İbadet, kulun Allah’a karşı olan vazifelerini yerine getirerek O’nun rızasına ulaşmaktır.
Ubudiyet ise, Allah’ın yaptığına razı olmaktır. Dünya hayatında imtihan gereği, ibadetler emredilmiştir. Bunları hakkıyla yerine getirenler kulluğun en güzel mertebelerine çıkarlar. Ubudiyet, insanda daimî olarak bulunması gereken bir özelliktir. Bu yönden baktığımızda, insan için Cennette ibadetlerin farz olmadığını, fakat kul olduğumuz cihetle ubudiyetin devam edeceğini söyleyebiliriz.
Fakat ibâdetten maksat Allah’a bağlanmak, Allah’a dönmek, Allah’ı istemek, Allah’ın rızâsını aramak ve Allah’ın rızâsı için çalışmak ise, Cennet ehli zaten bunları hakkıyla yaptıkları için Cenneti kazanmıştır. Dolayısıyla Cennette de bunları yapmaktan geri durmayacaktır. Cennetle müjdelenen sahabelerin ibadetlerini lâyıkıyla yerine getirmeleri gibi. Bütün dönüşlerin Allah’a olduğu bir yerde, O’ndan bağımızı koparmak mümkün olabilir mi? Elbette ki Dünyada eksik, kusurlu yaptığımız vazifeler, orada mükemmel bir şekilde tamamlanacaktır. Ancak bu zoraki değil, gönülden istekle yapılacaktır. Kur’ân’da bir çok âyette insanın “Allah’a döndürüleceği” ifâde edilir. Yani orada herkes Allah için olacak ve Allah’a râm olacaktır. Biz burada bunu îmânla söylüyoruz, “İnna lillah ve inna ileyhi râciûn” (Allah için varız ve Allah’a döndürüleceğiz!)1 Orada ise, inanmayan da Allah için var olduğunu görecektir.

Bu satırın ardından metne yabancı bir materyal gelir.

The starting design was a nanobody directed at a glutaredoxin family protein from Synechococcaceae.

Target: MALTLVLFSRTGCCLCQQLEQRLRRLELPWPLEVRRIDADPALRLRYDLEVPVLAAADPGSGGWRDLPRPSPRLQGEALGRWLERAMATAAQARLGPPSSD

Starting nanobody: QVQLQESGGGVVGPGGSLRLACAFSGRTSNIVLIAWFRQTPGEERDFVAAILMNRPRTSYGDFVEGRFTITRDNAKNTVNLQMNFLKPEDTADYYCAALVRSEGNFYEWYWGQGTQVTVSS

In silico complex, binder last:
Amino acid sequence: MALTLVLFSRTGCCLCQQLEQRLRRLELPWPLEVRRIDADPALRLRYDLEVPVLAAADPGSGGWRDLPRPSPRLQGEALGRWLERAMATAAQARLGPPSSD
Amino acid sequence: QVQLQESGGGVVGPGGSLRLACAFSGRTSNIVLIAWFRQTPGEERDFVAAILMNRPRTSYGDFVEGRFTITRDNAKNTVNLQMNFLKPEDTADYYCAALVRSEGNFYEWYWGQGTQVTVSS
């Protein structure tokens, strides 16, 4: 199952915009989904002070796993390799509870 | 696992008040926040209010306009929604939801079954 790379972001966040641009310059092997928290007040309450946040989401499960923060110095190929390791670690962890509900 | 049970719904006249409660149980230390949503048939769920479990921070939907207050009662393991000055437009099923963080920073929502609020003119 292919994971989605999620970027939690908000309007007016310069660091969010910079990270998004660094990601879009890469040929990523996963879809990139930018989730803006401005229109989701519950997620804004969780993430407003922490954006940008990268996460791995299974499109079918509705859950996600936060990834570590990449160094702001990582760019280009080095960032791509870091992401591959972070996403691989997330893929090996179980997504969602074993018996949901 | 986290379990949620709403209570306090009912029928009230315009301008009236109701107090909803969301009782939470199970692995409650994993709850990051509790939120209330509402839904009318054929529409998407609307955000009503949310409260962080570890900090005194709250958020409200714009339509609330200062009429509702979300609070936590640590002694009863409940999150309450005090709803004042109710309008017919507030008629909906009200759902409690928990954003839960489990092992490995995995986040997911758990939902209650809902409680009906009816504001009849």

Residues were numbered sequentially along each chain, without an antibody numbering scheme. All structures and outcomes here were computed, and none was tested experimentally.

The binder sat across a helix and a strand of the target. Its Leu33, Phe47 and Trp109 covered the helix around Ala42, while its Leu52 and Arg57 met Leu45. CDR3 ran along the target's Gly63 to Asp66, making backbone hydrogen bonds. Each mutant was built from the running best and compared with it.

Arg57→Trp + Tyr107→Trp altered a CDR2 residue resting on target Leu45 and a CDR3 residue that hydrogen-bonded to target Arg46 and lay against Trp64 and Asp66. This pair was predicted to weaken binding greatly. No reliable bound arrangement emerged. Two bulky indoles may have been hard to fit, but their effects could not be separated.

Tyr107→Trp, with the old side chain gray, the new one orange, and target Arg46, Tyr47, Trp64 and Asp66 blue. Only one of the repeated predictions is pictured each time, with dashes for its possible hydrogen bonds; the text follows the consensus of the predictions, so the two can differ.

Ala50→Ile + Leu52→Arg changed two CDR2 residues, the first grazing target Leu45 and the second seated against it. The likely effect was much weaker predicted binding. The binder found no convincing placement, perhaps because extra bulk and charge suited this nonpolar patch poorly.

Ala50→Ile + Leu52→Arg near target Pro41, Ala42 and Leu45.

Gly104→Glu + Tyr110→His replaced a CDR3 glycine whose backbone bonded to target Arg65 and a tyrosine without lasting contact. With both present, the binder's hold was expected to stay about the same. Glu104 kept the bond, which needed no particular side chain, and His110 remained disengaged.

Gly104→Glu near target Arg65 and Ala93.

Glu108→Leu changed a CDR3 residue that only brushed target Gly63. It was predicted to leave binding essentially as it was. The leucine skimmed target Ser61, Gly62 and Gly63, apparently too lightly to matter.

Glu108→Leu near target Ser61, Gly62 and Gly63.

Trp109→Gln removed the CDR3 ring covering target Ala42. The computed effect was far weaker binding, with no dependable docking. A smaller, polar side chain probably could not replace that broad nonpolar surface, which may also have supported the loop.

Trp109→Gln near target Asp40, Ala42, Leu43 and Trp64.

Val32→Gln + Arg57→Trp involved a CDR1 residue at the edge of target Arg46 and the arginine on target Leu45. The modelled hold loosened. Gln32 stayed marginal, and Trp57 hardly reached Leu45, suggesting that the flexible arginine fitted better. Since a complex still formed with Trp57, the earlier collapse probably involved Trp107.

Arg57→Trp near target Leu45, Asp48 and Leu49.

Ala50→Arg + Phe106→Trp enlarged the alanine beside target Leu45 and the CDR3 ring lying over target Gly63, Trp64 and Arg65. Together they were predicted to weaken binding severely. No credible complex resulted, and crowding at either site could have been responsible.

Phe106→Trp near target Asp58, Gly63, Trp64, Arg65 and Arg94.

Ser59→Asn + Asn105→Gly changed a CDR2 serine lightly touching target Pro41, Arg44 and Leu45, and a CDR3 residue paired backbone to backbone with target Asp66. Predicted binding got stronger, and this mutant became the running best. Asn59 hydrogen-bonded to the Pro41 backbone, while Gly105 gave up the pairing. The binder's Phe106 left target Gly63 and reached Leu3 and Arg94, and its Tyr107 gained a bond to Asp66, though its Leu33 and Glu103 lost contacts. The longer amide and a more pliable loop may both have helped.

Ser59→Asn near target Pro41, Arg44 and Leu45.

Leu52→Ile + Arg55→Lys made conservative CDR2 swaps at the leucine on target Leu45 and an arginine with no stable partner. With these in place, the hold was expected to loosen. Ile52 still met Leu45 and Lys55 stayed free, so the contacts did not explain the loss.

Buharî’nin rivayet ettiği bir hadiste, “Cennet ehlinin kalpleri bir tek kalp olarak çarpar, hepsi de sabah-akşam Allah’ı tesbih ederler.”2 diye ifade edilmiştir. Bu hadiste söz konusu olan tesbih, Cennette zorunlu olarak yapılması gereken bir görev değildir. Cennet ehli bunu, sonsuz lütuf ve ikramlarını gördükleri Rablerine karşı büyük bir lezzetle, içten yaparlar. Nitekim, Müslim’in bir rivayetinde “Cennet ehline -nefes alma işinin ilham edilmesi gibi- tesbih ve tekbir ilham edilecektir.”3 denilmiştir. İbn Hacer, bunu şöyle tefsir etmiştir, “Nefes almak ne kadar zevkli ise, Cennette Allah’ı tesbih etmek de o kadar zevklidir.”

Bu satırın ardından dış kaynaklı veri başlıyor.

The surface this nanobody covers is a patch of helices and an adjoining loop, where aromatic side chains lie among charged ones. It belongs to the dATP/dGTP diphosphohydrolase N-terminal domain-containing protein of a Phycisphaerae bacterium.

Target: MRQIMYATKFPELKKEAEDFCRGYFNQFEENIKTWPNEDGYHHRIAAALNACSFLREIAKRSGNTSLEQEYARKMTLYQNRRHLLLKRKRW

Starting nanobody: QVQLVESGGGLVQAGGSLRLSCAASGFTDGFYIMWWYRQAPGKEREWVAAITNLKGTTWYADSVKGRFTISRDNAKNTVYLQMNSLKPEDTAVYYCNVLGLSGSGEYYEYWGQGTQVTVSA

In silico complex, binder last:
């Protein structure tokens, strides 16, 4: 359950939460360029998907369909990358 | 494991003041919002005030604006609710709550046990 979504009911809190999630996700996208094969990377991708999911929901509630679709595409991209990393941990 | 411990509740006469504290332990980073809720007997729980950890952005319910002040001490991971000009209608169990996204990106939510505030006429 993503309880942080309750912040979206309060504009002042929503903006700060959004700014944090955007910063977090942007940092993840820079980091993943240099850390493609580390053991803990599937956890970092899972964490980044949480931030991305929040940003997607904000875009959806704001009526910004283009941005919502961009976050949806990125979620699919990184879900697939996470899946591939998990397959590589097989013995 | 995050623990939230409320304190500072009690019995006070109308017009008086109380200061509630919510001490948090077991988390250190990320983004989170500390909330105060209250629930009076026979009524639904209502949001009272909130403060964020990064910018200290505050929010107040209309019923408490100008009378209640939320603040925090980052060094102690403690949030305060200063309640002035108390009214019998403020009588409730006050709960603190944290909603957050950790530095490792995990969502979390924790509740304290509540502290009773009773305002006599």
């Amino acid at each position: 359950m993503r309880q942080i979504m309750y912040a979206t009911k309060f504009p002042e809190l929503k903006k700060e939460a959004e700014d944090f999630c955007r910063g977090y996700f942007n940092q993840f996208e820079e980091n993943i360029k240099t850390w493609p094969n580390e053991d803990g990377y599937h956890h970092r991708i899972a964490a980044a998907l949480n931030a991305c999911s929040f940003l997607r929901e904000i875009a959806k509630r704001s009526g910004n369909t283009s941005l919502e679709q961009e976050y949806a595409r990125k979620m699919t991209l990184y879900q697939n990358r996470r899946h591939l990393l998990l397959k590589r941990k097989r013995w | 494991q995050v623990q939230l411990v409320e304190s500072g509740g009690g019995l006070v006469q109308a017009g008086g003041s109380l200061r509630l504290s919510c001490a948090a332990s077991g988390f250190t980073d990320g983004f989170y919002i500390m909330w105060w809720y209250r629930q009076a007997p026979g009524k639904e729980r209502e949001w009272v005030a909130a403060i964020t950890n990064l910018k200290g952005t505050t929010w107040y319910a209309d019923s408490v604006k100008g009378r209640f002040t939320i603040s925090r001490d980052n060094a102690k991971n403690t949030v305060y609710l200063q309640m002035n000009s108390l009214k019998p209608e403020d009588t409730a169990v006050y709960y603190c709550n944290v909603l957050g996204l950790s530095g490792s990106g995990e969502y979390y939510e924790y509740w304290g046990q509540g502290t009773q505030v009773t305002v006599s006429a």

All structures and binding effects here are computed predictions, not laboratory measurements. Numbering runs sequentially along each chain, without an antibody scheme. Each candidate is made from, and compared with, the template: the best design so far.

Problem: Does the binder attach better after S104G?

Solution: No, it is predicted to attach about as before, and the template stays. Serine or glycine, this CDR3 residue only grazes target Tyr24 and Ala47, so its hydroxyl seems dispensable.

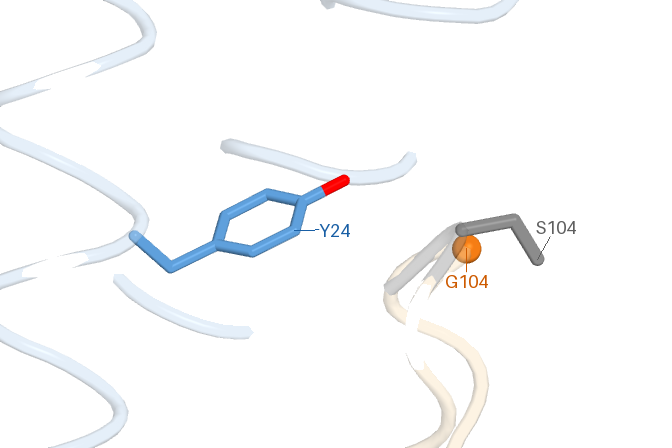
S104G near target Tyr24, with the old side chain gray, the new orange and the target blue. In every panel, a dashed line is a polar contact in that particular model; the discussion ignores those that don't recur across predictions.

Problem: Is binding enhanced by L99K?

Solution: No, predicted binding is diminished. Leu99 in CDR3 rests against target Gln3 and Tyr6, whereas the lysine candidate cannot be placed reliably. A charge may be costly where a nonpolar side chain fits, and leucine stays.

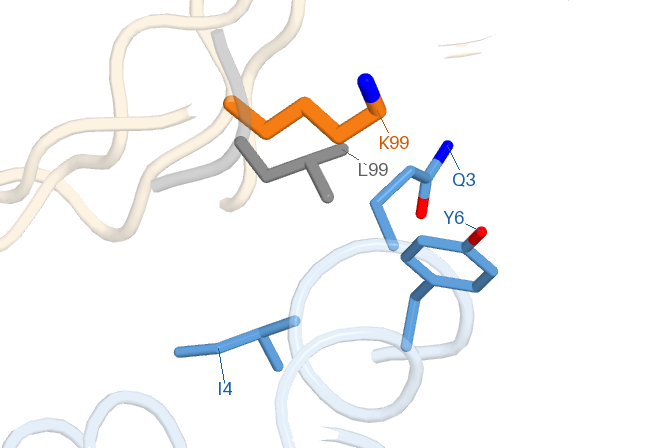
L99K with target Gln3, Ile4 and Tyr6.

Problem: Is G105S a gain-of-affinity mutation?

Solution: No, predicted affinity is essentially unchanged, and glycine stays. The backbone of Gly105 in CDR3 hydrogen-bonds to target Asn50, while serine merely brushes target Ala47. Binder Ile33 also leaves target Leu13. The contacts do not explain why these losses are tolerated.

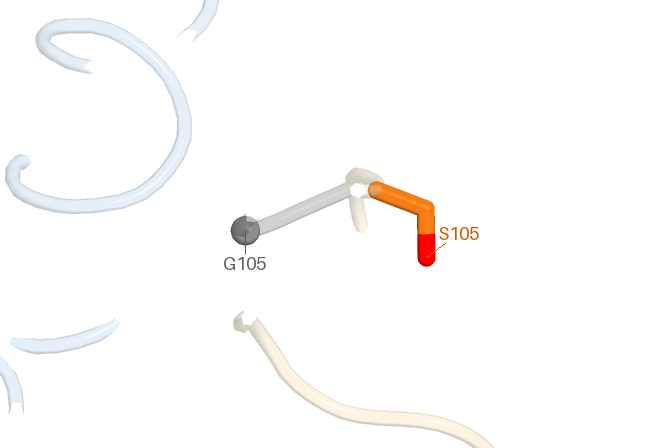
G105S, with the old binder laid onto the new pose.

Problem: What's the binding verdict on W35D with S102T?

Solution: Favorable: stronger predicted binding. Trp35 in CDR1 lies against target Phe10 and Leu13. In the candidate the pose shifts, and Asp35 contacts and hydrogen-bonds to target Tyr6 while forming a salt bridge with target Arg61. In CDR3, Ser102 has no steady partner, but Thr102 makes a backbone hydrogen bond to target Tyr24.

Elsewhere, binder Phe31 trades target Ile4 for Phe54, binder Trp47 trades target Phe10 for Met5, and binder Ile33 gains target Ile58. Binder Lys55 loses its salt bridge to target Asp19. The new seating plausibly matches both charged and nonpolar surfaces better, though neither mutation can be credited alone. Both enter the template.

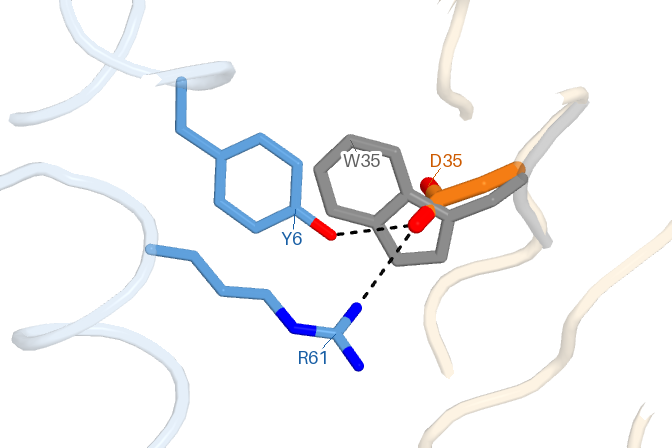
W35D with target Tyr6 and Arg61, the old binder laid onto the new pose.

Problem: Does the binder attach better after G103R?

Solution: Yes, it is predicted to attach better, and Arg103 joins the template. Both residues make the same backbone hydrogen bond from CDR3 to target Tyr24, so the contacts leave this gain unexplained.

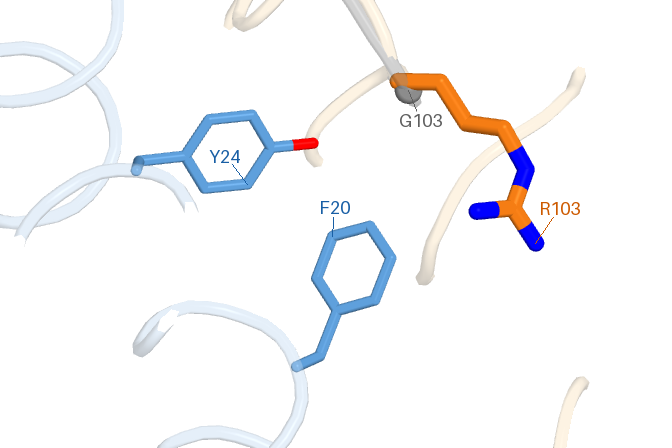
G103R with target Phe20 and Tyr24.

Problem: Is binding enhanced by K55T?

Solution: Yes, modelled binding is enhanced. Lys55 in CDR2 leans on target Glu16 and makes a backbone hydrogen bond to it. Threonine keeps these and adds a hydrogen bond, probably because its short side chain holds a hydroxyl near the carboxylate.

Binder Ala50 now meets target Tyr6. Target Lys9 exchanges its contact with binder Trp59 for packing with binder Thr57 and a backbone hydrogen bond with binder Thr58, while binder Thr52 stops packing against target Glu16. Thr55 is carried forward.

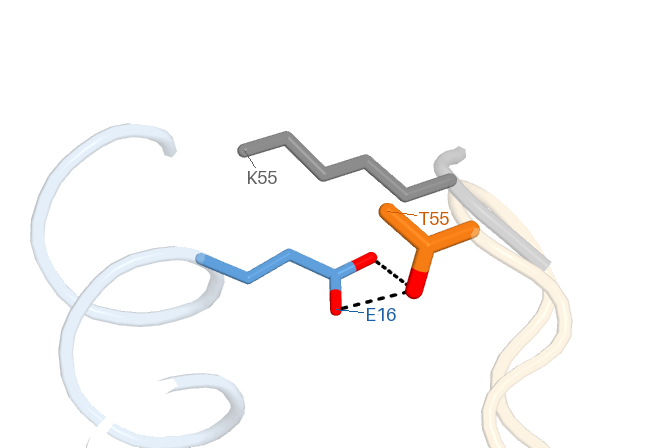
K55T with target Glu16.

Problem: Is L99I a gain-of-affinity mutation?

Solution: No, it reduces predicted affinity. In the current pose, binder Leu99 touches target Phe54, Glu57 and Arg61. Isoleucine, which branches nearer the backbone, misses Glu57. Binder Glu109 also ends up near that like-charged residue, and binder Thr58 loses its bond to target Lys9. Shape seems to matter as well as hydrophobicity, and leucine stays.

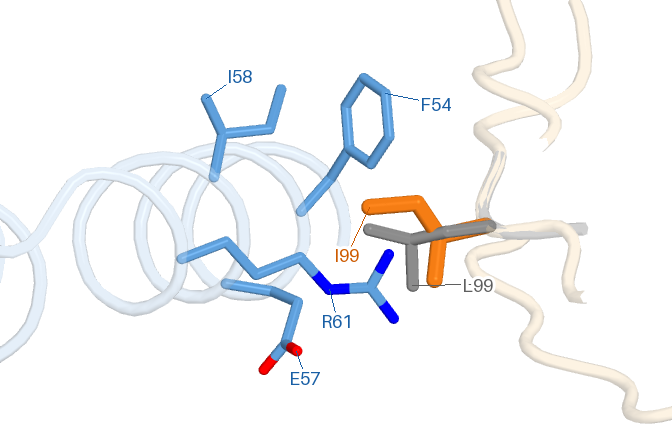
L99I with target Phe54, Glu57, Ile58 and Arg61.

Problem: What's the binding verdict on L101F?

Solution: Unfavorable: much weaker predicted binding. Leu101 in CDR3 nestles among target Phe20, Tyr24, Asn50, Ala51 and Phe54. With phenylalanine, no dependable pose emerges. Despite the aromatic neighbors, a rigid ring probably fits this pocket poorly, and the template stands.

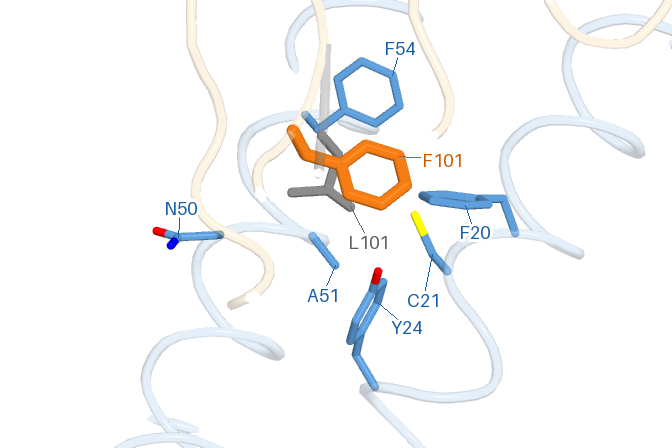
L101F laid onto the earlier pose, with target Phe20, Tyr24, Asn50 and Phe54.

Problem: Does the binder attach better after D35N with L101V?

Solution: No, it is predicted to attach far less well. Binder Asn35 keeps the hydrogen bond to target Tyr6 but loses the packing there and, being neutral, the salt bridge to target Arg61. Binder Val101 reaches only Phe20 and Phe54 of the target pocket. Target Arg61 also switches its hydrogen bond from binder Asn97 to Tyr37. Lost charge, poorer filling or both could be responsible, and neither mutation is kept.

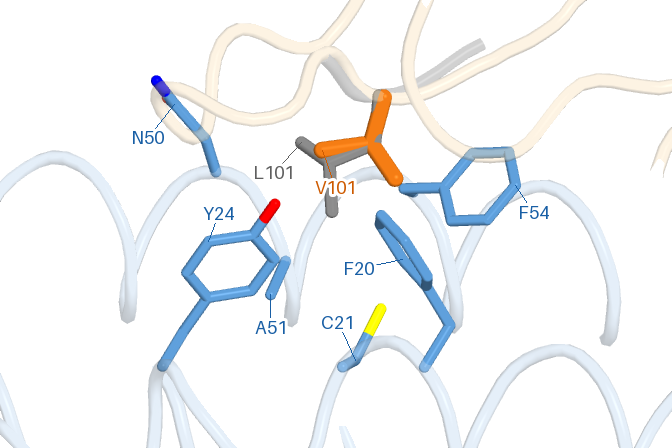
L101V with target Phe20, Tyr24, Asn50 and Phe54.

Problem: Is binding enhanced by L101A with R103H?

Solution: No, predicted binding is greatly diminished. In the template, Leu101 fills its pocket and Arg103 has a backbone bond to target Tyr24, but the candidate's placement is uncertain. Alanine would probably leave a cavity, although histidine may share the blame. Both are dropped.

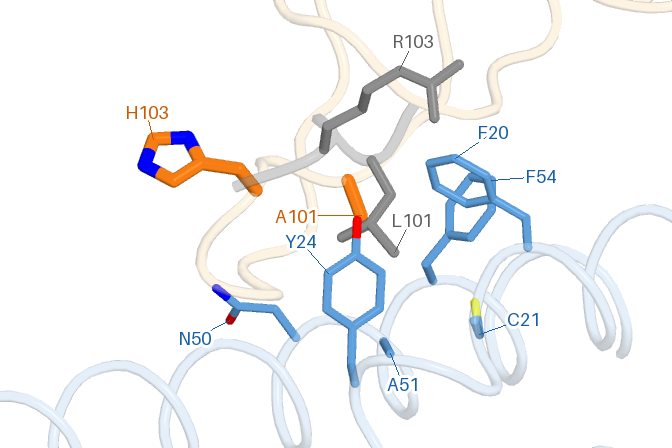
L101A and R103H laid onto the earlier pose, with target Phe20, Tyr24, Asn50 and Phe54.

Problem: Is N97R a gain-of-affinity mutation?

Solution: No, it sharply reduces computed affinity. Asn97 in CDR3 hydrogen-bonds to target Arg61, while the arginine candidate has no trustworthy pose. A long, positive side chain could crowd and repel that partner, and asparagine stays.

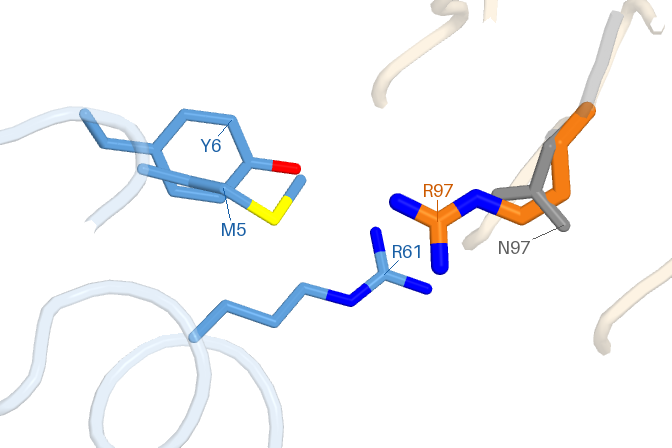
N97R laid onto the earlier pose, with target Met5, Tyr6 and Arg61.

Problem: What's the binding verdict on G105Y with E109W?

Ezelî olarak tecellî hâlinde olan Mâbud ismi de, bunu gerektiriyor. İbadet edilecek yalnız Allah’tır. Ubudiyetlerimizin devam bulacağı, ancak yükümlülüğümüzün olmayacağı bir âlem var. Yeter ki rızasını kazanıp, huzura ulaşalım.
Dipnotlar:
1) Bakara Sûresi, 28-156.
2) Buharî, Bed’u’l-Halk, 8.
3) Müslim, Cennet, 18-19.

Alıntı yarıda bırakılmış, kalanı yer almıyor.